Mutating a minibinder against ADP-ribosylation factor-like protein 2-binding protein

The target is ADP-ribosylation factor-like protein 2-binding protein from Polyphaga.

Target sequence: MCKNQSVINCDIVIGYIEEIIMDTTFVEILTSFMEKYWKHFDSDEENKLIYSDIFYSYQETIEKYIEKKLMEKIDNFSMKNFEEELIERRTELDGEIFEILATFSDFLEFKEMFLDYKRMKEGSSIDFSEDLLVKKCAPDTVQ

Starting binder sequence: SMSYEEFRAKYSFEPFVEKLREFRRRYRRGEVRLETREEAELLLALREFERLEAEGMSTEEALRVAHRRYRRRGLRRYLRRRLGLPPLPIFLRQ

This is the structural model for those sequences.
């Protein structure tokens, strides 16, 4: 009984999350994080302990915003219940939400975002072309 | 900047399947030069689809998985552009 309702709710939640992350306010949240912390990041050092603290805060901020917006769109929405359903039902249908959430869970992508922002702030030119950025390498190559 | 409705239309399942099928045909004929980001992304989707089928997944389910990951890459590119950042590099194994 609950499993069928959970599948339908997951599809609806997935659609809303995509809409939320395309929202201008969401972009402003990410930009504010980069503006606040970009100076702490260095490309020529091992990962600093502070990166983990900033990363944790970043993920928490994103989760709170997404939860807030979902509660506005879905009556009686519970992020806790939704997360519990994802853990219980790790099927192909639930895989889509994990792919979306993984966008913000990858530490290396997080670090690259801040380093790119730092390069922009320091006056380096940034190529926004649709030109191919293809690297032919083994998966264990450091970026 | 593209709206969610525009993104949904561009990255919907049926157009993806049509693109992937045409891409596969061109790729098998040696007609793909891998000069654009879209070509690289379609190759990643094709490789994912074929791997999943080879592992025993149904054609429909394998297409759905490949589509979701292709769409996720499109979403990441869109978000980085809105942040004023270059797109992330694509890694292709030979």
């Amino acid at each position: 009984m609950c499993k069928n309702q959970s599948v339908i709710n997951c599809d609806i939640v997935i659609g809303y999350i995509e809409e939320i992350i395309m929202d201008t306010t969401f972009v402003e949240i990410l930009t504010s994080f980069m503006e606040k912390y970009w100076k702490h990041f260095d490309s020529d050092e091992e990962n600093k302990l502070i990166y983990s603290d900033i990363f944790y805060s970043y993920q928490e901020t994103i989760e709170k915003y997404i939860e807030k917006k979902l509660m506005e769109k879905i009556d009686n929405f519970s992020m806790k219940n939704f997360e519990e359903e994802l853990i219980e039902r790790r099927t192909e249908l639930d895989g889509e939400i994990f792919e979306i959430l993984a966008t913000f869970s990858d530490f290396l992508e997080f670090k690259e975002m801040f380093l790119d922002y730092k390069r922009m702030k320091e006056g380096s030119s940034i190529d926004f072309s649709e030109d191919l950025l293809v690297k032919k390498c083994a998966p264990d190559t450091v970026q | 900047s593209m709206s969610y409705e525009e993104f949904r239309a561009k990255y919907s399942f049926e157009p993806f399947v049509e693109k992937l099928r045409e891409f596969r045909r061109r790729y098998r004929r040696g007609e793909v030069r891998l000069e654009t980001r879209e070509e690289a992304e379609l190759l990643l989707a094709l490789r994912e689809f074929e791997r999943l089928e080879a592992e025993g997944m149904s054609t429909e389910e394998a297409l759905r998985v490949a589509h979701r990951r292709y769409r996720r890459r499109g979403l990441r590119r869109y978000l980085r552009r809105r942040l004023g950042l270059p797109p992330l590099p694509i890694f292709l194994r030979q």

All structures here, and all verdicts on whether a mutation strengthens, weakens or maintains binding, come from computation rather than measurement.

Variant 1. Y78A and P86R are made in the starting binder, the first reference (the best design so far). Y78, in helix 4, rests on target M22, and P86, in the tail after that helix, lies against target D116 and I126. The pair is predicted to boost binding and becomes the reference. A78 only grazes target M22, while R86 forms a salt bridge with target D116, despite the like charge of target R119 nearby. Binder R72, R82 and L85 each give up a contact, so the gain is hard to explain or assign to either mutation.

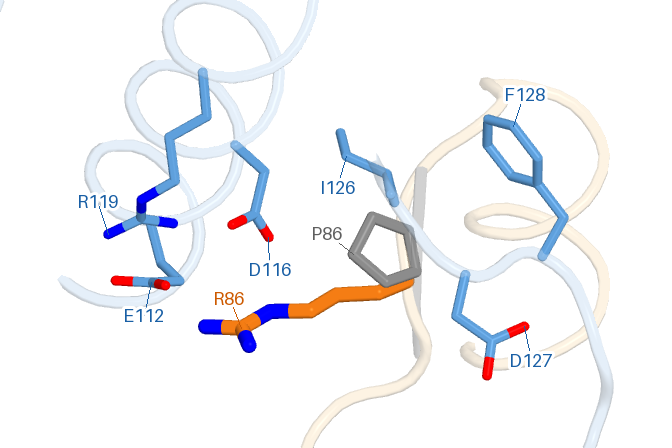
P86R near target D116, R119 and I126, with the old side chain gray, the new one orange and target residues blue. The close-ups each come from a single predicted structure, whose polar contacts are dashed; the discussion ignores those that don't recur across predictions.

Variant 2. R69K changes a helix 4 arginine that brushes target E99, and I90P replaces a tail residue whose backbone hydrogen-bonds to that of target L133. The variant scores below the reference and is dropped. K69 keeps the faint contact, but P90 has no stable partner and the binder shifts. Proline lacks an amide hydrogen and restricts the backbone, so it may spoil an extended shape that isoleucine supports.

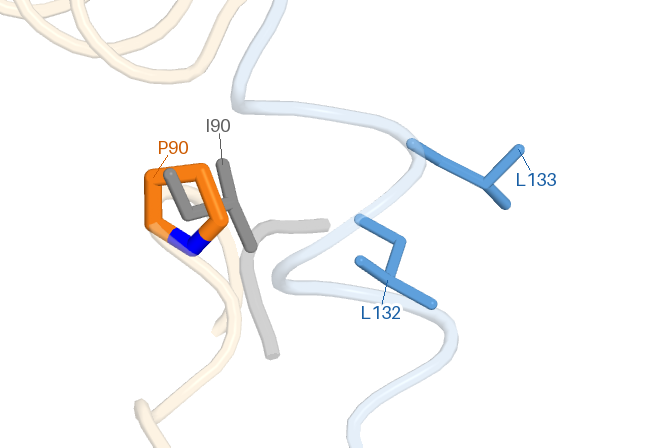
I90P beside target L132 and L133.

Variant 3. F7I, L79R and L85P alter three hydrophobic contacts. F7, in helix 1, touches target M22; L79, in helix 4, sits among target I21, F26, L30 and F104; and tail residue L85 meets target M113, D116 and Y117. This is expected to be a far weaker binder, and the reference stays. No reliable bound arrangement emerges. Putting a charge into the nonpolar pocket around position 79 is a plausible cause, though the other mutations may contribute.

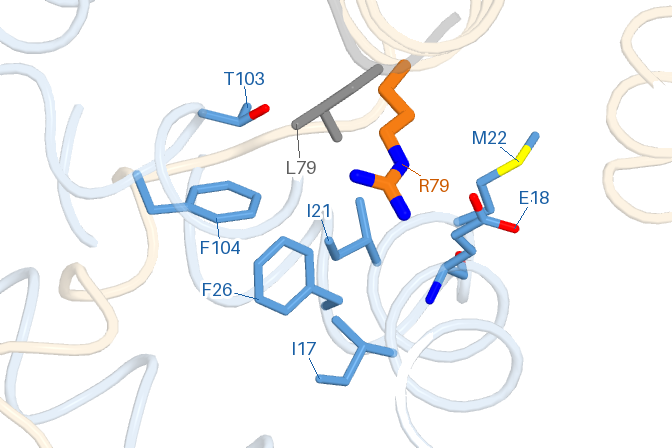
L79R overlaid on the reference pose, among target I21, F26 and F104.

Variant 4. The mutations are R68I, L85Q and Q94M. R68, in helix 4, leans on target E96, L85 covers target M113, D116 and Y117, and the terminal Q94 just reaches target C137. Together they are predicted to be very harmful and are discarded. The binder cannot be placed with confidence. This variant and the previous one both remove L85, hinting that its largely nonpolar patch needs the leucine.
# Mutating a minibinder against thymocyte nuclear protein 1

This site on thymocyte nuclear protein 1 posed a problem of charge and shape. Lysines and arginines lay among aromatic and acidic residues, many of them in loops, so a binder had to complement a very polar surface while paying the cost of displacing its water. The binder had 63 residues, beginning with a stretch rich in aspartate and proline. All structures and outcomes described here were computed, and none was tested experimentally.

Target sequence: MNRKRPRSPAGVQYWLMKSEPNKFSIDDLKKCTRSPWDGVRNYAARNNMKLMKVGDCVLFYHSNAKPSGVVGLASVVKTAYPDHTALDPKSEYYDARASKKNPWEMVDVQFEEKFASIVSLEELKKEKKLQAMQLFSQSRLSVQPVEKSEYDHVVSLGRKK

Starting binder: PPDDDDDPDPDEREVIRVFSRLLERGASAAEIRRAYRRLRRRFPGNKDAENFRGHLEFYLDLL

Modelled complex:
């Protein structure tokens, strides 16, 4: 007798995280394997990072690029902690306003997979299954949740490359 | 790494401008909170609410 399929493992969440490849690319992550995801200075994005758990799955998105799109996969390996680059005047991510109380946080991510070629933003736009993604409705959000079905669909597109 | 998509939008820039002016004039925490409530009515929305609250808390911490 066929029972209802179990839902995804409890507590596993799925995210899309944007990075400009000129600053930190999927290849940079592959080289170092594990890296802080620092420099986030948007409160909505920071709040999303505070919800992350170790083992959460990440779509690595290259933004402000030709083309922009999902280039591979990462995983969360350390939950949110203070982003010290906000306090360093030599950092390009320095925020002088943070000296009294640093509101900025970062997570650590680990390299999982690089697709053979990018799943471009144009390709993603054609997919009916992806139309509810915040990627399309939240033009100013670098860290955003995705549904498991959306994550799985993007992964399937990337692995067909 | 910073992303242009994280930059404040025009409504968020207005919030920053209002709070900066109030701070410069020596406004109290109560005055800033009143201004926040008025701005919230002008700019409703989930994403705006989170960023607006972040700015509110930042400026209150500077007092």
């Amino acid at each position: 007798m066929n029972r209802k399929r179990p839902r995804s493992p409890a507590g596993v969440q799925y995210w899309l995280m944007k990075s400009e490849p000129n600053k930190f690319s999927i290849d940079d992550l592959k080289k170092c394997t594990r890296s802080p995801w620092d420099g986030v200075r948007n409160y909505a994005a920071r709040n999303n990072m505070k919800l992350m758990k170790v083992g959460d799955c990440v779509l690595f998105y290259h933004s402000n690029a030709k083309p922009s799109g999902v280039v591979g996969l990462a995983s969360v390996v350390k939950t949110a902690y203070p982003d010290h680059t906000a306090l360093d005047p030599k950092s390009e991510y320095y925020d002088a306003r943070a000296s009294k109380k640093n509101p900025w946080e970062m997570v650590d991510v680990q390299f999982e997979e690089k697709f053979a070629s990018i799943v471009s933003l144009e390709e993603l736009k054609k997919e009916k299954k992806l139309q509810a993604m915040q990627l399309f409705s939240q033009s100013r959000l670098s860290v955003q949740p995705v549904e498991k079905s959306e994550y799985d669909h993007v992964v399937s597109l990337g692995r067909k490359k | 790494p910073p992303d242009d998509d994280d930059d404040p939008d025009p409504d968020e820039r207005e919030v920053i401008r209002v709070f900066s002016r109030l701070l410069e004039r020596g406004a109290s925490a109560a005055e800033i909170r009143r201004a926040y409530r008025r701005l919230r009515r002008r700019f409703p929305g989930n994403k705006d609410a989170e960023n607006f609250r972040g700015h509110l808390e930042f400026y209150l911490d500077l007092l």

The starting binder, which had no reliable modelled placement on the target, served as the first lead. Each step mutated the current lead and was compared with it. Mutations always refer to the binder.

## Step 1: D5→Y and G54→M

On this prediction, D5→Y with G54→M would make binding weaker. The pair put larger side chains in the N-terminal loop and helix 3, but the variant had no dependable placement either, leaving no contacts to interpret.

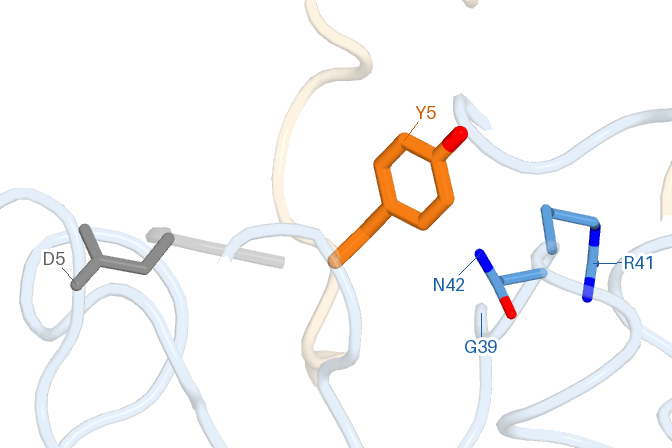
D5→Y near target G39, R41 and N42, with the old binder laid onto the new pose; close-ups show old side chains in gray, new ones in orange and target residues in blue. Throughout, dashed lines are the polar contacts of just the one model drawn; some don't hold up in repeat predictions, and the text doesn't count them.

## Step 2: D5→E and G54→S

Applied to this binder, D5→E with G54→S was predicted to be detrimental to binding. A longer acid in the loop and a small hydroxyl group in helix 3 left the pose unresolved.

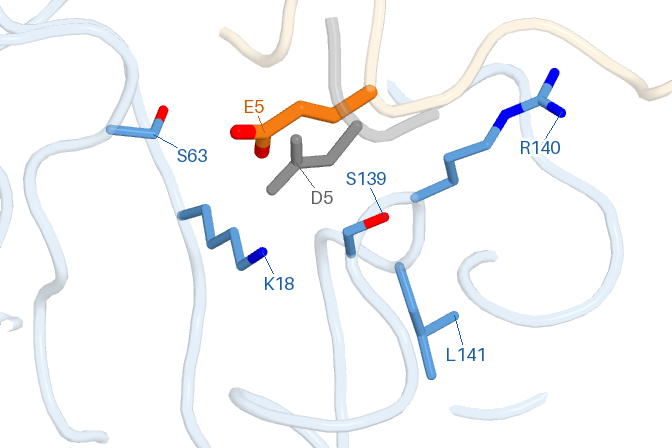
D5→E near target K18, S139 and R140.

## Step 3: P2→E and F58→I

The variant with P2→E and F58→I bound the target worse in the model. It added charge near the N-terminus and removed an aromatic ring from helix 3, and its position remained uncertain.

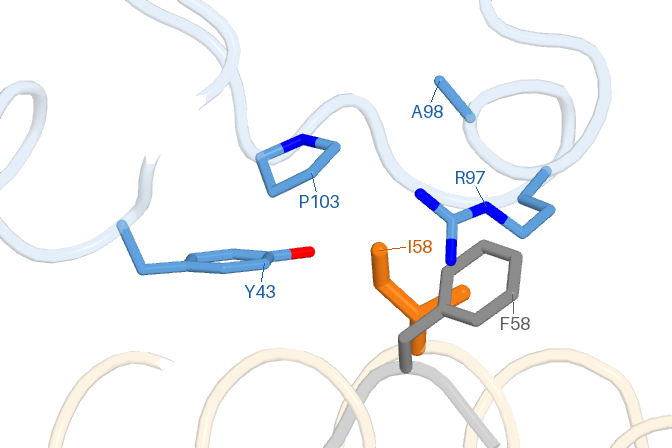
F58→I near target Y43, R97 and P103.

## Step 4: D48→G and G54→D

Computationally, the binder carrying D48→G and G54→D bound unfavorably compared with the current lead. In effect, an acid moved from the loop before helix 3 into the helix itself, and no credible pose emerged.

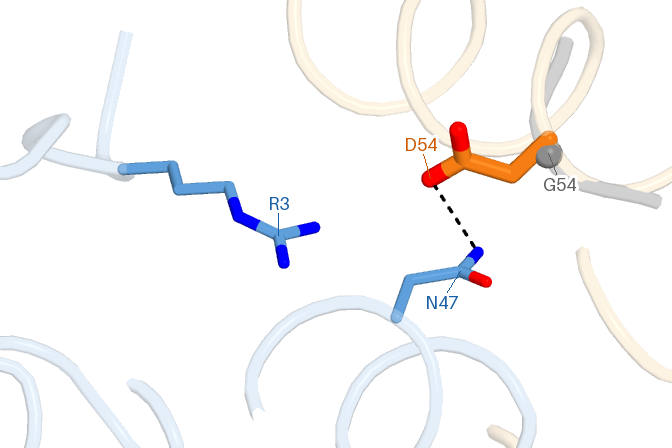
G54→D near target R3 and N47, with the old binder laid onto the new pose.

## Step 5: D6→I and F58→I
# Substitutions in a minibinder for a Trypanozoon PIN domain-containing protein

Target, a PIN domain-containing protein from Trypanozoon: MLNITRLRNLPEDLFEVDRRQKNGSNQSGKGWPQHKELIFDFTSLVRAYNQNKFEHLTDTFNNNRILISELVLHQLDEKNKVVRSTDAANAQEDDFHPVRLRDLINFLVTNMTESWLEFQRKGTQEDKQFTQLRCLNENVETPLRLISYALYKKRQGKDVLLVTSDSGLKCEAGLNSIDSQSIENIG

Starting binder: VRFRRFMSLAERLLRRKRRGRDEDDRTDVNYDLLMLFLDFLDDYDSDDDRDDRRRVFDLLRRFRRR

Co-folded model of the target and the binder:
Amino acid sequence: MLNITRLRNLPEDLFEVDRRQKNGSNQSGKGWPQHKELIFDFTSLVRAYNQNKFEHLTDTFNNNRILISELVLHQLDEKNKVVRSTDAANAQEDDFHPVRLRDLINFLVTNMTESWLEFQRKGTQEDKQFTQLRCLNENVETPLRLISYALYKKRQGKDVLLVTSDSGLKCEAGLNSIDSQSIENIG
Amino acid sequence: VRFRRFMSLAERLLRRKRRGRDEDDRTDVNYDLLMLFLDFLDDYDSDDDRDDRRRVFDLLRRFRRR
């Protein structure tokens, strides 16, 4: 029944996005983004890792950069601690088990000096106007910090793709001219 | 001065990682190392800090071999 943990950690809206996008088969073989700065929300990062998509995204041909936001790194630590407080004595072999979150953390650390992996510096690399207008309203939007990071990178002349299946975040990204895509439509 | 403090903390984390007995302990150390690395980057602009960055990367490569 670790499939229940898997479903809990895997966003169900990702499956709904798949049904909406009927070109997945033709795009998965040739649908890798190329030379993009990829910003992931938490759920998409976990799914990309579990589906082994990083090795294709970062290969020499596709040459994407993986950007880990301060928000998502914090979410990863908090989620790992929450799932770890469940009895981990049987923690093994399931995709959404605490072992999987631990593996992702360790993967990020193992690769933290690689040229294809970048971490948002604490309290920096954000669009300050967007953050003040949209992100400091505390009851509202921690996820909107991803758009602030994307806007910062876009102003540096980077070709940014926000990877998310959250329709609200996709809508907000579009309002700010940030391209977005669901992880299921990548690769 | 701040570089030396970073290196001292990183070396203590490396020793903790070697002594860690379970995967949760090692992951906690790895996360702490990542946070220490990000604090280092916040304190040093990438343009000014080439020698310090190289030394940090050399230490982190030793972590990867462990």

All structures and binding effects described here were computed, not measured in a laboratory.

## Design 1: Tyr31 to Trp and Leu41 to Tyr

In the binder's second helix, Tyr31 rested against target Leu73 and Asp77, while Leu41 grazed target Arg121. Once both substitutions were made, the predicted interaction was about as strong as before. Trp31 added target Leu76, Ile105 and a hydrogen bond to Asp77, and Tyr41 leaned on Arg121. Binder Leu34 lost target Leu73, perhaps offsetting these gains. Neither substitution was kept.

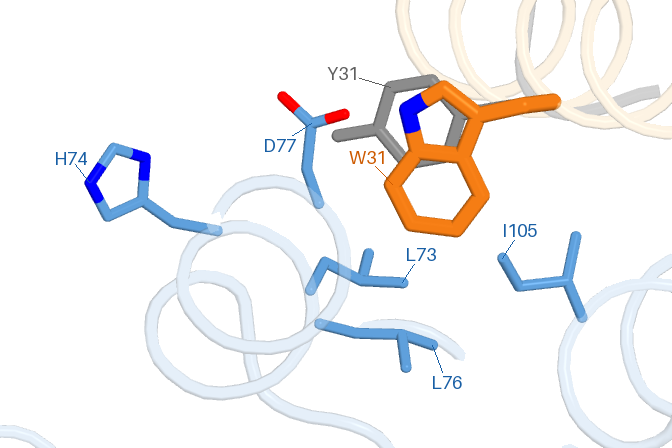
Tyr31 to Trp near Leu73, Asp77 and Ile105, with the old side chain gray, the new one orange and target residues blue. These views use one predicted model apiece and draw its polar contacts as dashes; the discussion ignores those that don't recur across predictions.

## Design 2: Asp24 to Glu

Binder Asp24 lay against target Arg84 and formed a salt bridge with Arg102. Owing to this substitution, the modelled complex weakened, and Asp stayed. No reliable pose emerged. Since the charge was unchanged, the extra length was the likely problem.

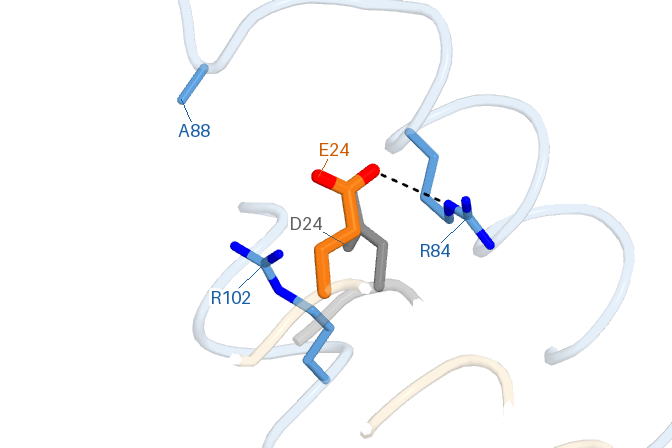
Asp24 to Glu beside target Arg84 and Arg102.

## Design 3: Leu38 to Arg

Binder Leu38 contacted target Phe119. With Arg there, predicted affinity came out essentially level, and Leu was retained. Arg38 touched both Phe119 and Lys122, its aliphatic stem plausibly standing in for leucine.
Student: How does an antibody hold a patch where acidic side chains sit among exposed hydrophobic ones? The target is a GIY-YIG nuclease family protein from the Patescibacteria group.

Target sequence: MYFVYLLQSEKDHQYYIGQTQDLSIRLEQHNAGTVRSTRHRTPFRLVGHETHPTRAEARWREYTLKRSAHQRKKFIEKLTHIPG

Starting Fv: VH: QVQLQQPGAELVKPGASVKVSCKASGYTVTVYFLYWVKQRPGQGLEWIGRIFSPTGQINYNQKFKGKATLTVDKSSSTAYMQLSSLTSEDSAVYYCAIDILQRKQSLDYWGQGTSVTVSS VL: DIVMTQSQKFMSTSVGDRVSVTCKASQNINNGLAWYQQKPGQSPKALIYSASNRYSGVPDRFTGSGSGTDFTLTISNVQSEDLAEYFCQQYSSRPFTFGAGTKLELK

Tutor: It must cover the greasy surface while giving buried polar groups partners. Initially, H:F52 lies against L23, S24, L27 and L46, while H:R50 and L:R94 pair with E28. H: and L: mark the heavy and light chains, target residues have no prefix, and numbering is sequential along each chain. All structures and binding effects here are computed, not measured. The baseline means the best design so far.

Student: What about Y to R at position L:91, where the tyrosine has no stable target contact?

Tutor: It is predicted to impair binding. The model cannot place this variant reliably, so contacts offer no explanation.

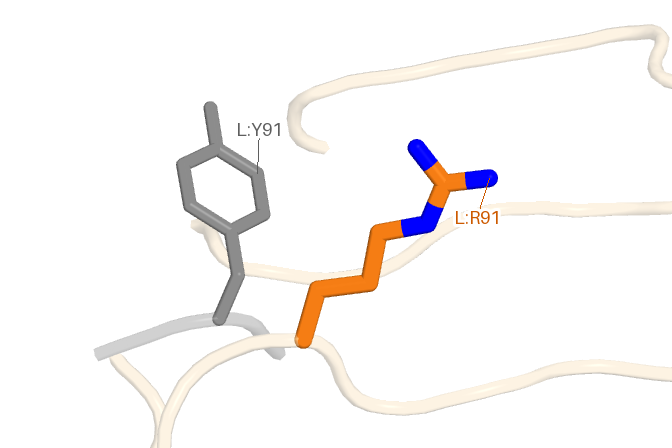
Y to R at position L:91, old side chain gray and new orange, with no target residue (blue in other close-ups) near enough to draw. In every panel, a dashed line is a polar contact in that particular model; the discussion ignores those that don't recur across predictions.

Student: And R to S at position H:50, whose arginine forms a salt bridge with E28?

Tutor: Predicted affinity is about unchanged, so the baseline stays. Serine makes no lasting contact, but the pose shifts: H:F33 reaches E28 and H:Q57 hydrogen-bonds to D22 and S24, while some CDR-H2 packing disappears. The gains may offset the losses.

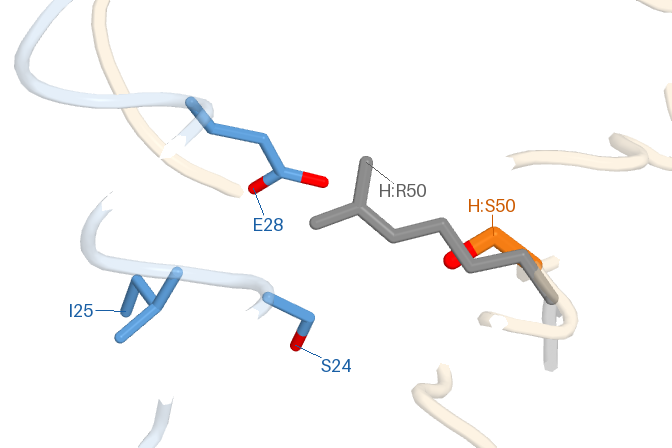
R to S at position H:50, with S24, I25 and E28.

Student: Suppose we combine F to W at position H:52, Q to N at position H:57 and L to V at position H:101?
● ● ● ●
**Your instructions**. Everything from the line that contains "Student: What about" to the final line of the data is to be duplicated exactly, both ends included, except the pictures.

**Exercise output**.
Student: What about Y to R at position L:91, where the tyrosine has no stable target contact?

Tutor: It is predicted to impair binding. The model cannot place this variant reliably, so contacts offer no explanation.

Y to R at position L:91, old side chain gray and new orange, with no target residue (blue in other close-ups) near enough to draw. In every panel, a dashed line is a polar contact in that particular model; the discussion ignores those that don't recur across predictions.

Student: And R to S at position H:50, whose arginine forms a salt bridge with E28?

Tutor: Predicted affinity is about unchanged, so the baseline stays. Serine makes no lasting contact, but the pose shifts: H:F33 reaches E28 and H:Q57 hydrogen-bonds to D22 and S24, while some CDR-H2 packing disappears. The gains may offset the losses.

R to S at position H:50, with S24, I25 and E28.

Student: Suppose we combine F to W at position H:52, Q to N at position H:57 and L to V at position H:101?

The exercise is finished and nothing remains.